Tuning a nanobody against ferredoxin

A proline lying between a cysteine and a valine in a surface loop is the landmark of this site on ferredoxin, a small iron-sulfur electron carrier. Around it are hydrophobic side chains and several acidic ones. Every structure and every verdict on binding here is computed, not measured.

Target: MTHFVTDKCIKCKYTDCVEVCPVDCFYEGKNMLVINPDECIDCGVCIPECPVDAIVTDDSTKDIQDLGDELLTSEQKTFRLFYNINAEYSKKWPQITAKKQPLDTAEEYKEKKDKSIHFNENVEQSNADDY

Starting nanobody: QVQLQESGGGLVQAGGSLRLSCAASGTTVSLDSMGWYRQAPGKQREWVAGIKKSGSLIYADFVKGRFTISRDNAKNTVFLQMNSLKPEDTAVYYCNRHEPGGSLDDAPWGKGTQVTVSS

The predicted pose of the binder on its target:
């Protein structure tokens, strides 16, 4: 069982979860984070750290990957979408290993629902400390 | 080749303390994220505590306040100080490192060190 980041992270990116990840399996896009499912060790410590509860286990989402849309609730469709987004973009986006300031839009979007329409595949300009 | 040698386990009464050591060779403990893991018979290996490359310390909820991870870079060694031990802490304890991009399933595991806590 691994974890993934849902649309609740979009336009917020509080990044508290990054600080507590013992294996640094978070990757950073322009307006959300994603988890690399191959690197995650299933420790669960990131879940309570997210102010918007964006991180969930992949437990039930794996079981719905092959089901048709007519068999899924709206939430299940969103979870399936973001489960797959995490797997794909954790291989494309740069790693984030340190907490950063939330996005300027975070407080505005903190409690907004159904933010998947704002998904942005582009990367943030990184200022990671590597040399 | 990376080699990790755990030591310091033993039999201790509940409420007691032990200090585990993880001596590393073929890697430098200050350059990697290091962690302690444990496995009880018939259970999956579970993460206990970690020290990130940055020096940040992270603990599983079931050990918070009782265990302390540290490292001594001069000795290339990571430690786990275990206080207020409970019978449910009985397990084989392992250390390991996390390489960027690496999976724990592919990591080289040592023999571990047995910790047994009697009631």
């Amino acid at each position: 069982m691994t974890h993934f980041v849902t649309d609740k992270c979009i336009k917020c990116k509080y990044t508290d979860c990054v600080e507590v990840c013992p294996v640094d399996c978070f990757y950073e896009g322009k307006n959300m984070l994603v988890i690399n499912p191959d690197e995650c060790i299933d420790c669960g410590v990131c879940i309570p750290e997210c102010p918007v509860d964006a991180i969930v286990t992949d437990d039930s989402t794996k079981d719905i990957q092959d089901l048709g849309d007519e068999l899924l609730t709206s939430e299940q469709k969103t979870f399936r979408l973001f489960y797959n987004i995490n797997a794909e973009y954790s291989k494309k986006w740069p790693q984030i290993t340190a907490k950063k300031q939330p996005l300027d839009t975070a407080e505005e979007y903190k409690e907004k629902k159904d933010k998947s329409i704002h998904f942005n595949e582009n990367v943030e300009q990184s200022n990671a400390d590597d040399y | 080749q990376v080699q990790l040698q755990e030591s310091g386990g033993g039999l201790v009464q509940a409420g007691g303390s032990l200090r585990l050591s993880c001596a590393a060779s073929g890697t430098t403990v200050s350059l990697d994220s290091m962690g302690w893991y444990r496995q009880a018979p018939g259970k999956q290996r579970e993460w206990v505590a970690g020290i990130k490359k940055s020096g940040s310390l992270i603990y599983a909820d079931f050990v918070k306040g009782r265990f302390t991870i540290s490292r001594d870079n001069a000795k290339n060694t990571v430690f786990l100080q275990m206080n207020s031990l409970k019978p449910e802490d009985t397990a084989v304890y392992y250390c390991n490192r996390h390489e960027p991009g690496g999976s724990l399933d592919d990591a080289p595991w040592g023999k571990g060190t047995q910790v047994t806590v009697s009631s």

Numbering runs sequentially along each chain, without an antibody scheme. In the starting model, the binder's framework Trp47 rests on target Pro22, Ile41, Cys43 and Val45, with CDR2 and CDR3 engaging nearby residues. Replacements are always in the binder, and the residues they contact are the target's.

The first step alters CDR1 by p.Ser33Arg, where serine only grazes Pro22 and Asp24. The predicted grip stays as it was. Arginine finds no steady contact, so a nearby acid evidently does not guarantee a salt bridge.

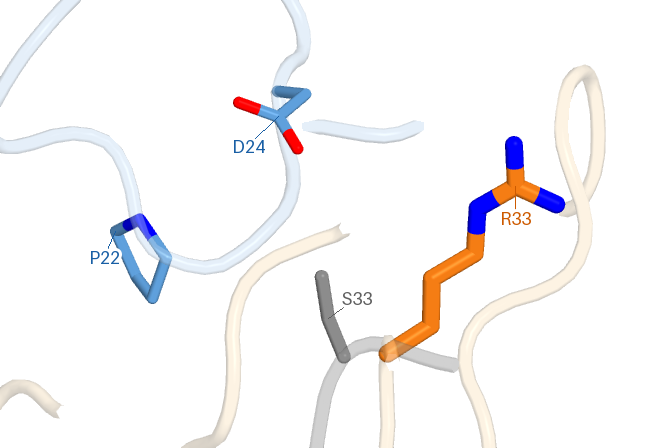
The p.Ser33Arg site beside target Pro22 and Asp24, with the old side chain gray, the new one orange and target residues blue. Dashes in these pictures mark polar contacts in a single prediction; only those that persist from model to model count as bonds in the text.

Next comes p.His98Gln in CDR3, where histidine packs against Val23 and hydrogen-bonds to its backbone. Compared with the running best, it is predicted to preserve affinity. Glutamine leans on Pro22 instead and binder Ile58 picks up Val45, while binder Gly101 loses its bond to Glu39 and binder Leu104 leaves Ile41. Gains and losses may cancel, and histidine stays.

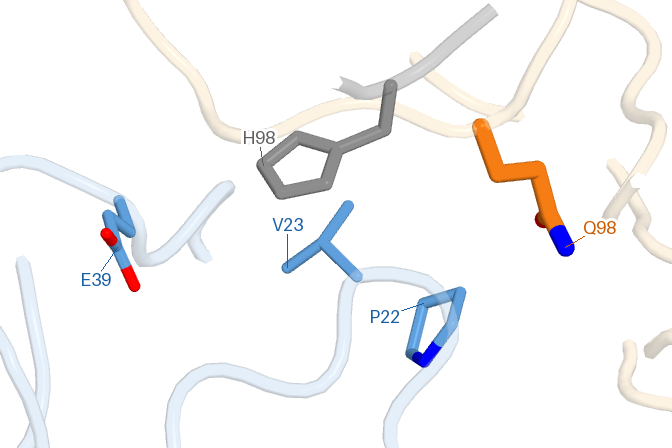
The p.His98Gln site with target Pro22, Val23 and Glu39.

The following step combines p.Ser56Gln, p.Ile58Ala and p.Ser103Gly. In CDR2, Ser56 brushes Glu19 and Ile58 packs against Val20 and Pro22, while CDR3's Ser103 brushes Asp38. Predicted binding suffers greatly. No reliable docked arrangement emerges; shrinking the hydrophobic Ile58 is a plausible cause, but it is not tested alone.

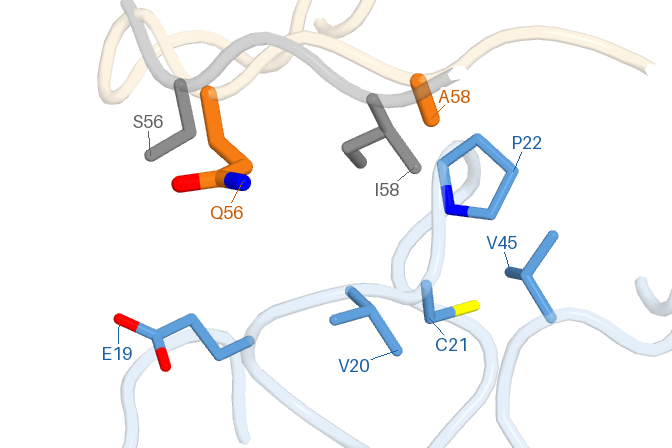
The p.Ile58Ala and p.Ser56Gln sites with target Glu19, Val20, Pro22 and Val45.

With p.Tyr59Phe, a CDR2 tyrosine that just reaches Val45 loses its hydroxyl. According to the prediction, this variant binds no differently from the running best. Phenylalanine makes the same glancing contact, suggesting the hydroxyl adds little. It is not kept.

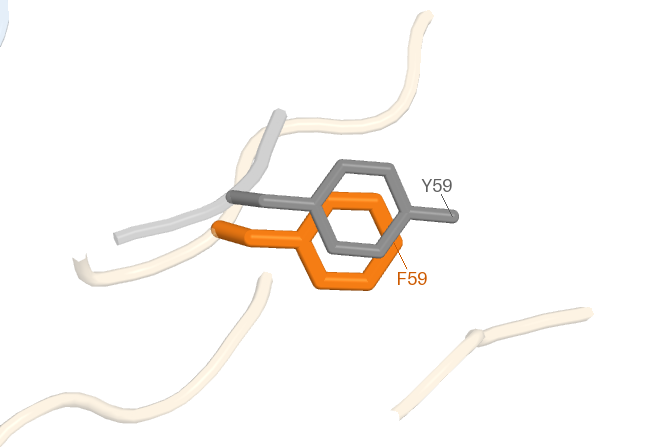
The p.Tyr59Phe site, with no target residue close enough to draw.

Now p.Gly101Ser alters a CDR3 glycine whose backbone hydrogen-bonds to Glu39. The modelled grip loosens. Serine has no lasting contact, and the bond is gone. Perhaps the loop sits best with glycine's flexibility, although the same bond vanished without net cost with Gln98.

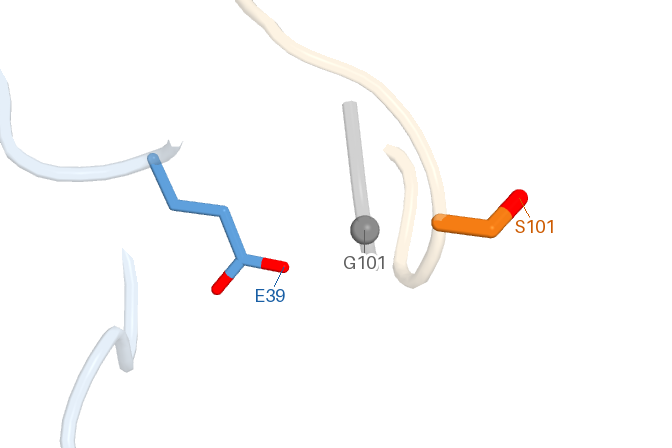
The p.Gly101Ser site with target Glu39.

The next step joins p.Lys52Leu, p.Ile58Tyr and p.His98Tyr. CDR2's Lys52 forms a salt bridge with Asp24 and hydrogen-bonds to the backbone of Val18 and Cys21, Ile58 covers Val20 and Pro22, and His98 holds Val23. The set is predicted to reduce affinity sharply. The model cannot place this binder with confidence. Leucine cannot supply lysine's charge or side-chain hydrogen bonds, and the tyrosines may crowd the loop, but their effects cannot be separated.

### Work instructions
Exact reproduction is required for the lines from the one containing "The p.Tyr59Phe site, with" through the end of the material, and for those lines only, without pictures.

### Solution to the problem
The p.Tyr59Phe site, with no target residue close enough to draw.

Now p.Gly101Ser alters a CDR3 glycine whose backbone hydrogen-bonds to Glu39. The modelled grip loosens. Serine has no lasting contact, and the bond is gone. Perhaps the loop sits best with glycine's flexibility, although the same bond vanished without net cost with Gln98.

The p.Gly101Ser site with target Glu39.

The next step joins p.Lys52Leu, p.Ile58Tyr and p.His98Tyr. CDR2's Lys52 forms a salt bridge with Asp24 and hydrogen-bonds to the backbone of Val18 and Cys21, Ile58 covers Val20 and Pro22, and His98 holds Val23. The set is predicted to reduce affinity sharply. The model cannot place this binder with confidence. Leucine cannot supply lysine's charge or side-chain hydrogen bonds, and the tyrosines may crowd the loop, but their effects cannot be separated.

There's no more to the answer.